Exercise details
For this exercise, print all of the entries exactly as given.

[Records shown — start]

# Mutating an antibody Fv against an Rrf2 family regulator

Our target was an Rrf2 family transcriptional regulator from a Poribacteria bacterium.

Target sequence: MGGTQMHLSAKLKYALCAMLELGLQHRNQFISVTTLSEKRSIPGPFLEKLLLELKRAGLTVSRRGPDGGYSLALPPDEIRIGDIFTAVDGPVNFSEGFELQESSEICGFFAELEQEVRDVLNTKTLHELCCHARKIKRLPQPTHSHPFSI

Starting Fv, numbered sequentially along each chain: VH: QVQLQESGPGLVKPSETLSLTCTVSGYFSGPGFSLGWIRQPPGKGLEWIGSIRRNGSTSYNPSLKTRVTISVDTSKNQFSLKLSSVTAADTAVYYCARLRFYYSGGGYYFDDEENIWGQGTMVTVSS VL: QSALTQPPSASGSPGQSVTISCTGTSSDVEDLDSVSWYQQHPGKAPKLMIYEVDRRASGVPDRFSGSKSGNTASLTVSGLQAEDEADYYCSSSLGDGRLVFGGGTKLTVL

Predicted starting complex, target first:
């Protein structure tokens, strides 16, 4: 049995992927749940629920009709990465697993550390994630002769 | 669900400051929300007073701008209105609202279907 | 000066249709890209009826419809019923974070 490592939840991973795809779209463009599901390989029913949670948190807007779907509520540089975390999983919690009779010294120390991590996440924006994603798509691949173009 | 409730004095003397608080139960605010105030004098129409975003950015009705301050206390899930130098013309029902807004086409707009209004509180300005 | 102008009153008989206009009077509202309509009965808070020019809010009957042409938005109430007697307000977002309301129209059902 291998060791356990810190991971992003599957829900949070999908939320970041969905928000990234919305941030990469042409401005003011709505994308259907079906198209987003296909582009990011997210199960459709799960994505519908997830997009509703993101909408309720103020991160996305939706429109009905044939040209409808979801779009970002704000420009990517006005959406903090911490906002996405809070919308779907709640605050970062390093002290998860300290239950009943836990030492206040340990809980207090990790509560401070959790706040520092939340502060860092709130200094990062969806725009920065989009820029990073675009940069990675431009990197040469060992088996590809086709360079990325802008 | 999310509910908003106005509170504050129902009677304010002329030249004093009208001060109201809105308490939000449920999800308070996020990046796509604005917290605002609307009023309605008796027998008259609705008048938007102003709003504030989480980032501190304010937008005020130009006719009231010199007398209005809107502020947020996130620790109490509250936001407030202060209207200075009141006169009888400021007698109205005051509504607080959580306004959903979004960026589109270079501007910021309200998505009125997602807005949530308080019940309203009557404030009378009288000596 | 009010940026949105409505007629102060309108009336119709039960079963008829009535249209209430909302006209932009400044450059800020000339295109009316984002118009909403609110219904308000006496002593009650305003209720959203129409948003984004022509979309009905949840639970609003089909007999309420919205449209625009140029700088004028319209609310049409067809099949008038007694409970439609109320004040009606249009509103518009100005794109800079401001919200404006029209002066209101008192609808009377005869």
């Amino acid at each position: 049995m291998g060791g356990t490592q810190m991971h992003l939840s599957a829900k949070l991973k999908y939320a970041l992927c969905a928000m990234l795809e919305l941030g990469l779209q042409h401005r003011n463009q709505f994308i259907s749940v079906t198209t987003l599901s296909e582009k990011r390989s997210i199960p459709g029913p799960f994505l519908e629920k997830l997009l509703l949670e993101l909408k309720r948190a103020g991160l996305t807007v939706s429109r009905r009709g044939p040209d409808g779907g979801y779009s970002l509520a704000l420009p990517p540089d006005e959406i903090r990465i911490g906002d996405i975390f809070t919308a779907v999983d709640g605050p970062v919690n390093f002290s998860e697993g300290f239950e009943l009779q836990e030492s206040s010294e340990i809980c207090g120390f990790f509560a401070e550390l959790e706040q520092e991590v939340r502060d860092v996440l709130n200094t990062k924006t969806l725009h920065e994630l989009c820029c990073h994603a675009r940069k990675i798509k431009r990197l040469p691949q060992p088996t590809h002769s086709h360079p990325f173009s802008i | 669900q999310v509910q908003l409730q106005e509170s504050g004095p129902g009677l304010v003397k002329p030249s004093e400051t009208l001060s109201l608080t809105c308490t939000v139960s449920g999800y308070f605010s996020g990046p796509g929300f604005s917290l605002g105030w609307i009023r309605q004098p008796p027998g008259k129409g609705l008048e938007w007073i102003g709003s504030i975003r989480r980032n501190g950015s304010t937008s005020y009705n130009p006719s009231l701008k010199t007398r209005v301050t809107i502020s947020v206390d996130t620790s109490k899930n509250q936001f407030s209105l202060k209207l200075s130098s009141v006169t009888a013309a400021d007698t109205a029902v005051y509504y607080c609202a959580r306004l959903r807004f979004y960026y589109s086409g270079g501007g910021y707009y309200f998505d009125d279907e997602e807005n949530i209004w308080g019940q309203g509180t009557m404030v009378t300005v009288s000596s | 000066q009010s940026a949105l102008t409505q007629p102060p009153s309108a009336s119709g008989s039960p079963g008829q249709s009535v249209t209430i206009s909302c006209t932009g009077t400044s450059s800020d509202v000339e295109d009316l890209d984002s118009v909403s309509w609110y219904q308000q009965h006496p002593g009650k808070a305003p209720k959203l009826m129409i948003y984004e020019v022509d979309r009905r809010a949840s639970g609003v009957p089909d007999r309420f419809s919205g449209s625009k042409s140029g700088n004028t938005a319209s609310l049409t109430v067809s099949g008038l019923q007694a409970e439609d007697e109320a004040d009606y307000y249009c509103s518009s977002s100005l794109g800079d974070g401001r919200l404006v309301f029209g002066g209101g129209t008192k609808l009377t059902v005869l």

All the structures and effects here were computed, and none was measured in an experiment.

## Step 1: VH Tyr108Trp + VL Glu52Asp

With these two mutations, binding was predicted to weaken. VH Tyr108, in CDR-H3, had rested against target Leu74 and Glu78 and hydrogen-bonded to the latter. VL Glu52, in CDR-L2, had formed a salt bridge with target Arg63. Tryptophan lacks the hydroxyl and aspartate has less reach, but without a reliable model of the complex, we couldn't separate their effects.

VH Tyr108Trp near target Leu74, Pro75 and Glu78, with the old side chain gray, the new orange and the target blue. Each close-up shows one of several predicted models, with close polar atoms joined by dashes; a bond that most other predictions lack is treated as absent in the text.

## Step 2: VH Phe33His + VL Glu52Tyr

[Records shown — finish]

Response area
# Mutating an antibody Fv against an Rrf2 family regulator

Our target was an Rrf2 family transcriptional regulator from a Poribacteria bacterium.

Target sequence: MGGTQMHLSAKLKYALCAMLELGLQHRNQFISVTTLSEKRSIPGPFLEKLLLELKRAGLTVSRRGPDGGYSLALPPDEIRIGDIFTAVDGPVNFSEGFELQESSEICGFFAELEQEVRDVLNTKTLHELCCHARKIKRLPQPTHSHPFSI

Starting Fv, numbered sequentially along each chain: VH: QVQLQESGPGLVKPSETLSLTCTVSGYFSGPGFSLGWIRQPPGKGLEWIGSIRRNGSTSYNPSLKTRVTISVDTSKNQFSLKLSSVTAADTAVYYCARLRFYYSGGGYYFDDEENIWGQGTMVTVSS VL: QSALTQPPSASGSPGQSVTISCTGTSSDVEDLDSVSWYQQHPGKAPKLMIYEVDRRASGVPDRFSGSKSGNTASLTVSGLQAEDEADYYCSSSLGDGRLVFGGGTKLTVL

Predicted starting complex, target first:
């Protein structure tokens, strides 16, 4: 049995992927749940629920009709990465697993550390994630002769 | 669900400051929300007073701008209105609202279907 | 000066249709890209009826419809019923974070 490592939840991973795809779209463009599901390989029913949670948190807007779907509520540089975390999983919690009779010294120390991590996440924006994603798509691949173009 | 409730004095003397608080139960605010105030004098129409975003950015009705301050206390899930130098013309029902807004086409707009209004509180300005 | 102008009153008989206009009077509202309509009965808070020019809010009957042409938005109430007697307000977002309301129209059902 291998060791356990810190991971992003599957829900949070999908939320970041969905928000990234919305941030990469042409401005003011709505994308259907079906198209987003296909582009990011997210199960459709799960994505519908997830997009509703993101909408309720103020991160996305939706429109009905044939040209409808979801779009970002704000420009990517006005959406903090911490906002996405809070919308779907709640605050970062390093002290998860300290239950009943836990030492206040340990809980207090990790509560401070959790706040520092939340502060860092709130200094990062969806725009920065989009820029990073675009940069990675431009990197040469060992088996590809086709360079990325802008 | 999310509910908003106005509170504050129902009677304010002329030249004093009208001060109201809105308490939000449920999800308070996020990046796509604005917290605002609307009023309605008796027998008259609705008048938007102003709003504030989480980032501190304010937008005020130009006719009231010199007398209005809107502020947020996130620790109490509250936001407030202060209207200075009141006169009888400021007698109205005051509504607080959580306004959903979004960026589109270079501007910021309200998505009125997602807005949530308080019940309203009557404030009378009288000596 | 009010940026949105409505007629102060309108009336119709039960079963008829009535249209209430909302006209932009400044450059800020000339295109009316984002118009909403609110219904308000006496002593009650305003209720959203129409948003984004022509979309009905949840639970609003089909007999309420919205449209625009140029700088004028319209609310049409067809099949008038007694409970439609109320004040009606249009509103518009100005794109800079401001919200404006029209002066209101008192609808009377005869």
């Amino acid at each position: 049995m291998g060791g356990t490592q810190m991971h992003l939840s599957a829900k949070l991973k999908y939320a970041l992927c969905a928000m990234l795809e919305l941030g990469l779209q042409h401005r003011n463009q709505f994308i259907s749940v079906t198209t987003l599901s296909e582009k990011r390989s997210i199960p459709g029913p799960f994505l519908e629920k997830l997009l509703l949670e993101l909408k309720r948190a103020g991160l996305t807007v939706s429109r009905r009709g044939p040209d409808g779907g979801y779009s970002l509520a704000l420009p990517p540089d006005e959406i903090r990465i911490g906002d996405i975390f809070t919308a779907v999983d709640g605050p970062v919690n390093f002290s998860e697993g300290f239950e009943l009779q836990e030492s206040s010294e340990i809980c207090g120390f990790f509560a401070e550390l959790e706040q520092e991590v939340r502060d860092v996440l709130n200094t990062k924006t969806l725009h920065e994630l989009c820029c990073h994603a675009r940069k990675i798509k431009r990197l040469p691949q060992p088996t590809h002769s086709h360079p990325f173009s802008i | 669900q999310v509910q908003l409730q106005e509170s504050g004095p129902g009677l304010v003397k002329p030249s004093e400051t009208l001060s109201l608080t809105c308490t939000v139960s449920g999800y308070f605010s996020g990046p796509g929300f604005s917290l605002g105030w609307i009023r309605q004098p008796p027998g008259k129409g609705l008048e938007w007073i102003g709003s504030i975003r989480r980032n501190g950015s304010t937008s005020y009705n130009p006719s009231l701008k010199t007398r209005v301050t809107i502020s947020v206390d996130t620790s109490k899930n509250q936001f407030s209105l202060k209207l200075s130098s009141v006169t009888a013309a400021d007698t109205a029902v005051y509504y607080c609202a959580r306004l959903r807004f979004y960026y589109s086409g270079g501007g910021y707009y309200f998505d009125d279907e997602e807005n949530i209004w308080g019940q309203g509180t009557m404030v009378t300005v009288s000596s | 000066q009010s940026a949105l102008t409505q007629p102060p009153s309108a009336s119709g008989s039960p079963g008829q249709s009535v249209t209430i206009s909302c006209t932009g009077t400044s450059s800020d509202v000339e295109d009316l890209d984002s118009v909403s309509w609110y219904q308000q009965h006496p002593g009650k808070a305003p209720k959203l009826m129409i948003y984004e020019v022509d979309r009905r809010a949840s639970g609003v009957p089909d007999r309420f419809s919205g449209s625009k042409s140029g700088n004028t938005a319209s609310l049409t109430v067809s099949g008038l019923q007694a409970e439609d007697e109320a004040d009606y307000y249009c509103s518009s977002s100005l794109g800079d974070g401001r919200l404006v309301f029209g002066g209101g129209t008192k609808l009377t059902v005869l």

All the structures and effects here were computed, and none was measured in an experiment.

## Step 1: VH Tyr108Trp + VL Glu52Asp

With these two mutations, binding was predicted to weaken. VH Tyr108, in CDR-H3, had rested against target Leu74 and Glu78 and hydrogen-bonded to the latter. VL Glu52, in CDR-L2, had formed a salt bridge with target Arg63. Tryptophan lacks the hydroxyl and aspartate has less reach, but without a reliable model of the complex, we couldn't separate their effects.

VH Tyr108Trp near target Leu74, Pro75 and Glu78, with the old side chain gray, the new orange and the target blue. Each close-up shows one of several predicted models, with close polar atoms joined by dashes; a bond that most other predictions lack is treated as absent in the text.

## Step 2: VH Phe33His + VL Glu52Tyr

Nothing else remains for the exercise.